-------- Dataset records --------

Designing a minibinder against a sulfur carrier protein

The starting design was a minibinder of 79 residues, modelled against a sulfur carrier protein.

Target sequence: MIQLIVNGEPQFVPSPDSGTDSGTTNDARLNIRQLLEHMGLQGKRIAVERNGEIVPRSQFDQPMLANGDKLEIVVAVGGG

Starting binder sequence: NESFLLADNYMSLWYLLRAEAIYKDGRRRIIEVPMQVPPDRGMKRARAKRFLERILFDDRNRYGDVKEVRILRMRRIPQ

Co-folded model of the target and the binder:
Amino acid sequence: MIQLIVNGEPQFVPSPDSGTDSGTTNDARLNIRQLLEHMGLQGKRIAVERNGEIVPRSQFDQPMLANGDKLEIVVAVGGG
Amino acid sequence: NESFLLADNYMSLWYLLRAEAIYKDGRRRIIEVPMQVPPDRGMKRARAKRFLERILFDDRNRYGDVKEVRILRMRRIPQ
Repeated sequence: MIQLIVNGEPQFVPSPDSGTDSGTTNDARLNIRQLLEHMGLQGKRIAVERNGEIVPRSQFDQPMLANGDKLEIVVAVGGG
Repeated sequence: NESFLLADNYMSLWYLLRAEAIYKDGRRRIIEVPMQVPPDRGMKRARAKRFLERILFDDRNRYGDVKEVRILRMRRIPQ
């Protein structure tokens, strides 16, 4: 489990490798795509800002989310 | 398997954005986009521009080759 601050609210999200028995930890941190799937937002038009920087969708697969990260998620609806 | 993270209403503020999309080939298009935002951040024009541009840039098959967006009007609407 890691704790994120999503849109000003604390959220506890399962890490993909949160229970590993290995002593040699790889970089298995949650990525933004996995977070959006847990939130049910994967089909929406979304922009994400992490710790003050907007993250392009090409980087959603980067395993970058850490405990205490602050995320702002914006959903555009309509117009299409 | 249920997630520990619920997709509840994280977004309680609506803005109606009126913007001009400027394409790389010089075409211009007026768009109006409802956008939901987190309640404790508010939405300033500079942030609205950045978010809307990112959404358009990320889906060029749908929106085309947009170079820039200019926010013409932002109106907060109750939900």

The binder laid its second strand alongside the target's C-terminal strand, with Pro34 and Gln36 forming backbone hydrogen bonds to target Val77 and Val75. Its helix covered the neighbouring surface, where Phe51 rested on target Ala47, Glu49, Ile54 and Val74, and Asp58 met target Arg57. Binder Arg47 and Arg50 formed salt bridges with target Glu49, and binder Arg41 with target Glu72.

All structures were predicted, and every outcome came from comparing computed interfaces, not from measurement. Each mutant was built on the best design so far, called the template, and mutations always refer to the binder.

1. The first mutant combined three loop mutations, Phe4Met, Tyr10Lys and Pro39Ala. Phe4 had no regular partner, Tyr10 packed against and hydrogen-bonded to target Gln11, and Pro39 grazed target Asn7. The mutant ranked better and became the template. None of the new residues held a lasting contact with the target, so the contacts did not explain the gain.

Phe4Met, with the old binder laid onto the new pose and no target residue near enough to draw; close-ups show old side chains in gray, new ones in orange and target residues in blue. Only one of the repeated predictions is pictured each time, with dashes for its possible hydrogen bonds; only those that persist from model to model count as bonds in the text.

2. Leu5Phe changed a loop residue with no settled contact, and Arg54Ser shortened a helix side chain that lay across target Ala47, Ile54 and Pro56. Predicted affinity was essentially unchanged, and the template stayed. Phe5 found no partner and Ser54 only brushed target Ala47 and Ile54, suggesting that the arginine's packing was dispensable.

--------

Work task:
Find every line above that contains the word "NESFLLADNYMSLWYLLRAEAIYKDGRRRIIEVPMQVPPDRGMKRARAKRFLERILFDDRNRYGDVKEVRILRMRRIPQ", and return each one.

Solution to the problem:
Starting binder sequence: NESFLLADNYMSLWYLLRAEAIYKDGRRRIIEVPMQVPPDRGMKRARAKRFLERILFDDRNRYGDVKEVRILRMRRIPQ
Amino acid sequence: NESFLLADNYMSLWYLLRAEAIYKDGRRRIIEVPMQVPPDRGMKRARAKRFLERILFDDRNRYGDVKEVRILRMRRIPQ
Repeated sequence: NESFLLADNYMSLWYLLRAEAIYKDGRRRIIEVPMQVPPDRGMKRARAKRFLERILFDDRNRYGDVKEVRILRMRRIPQ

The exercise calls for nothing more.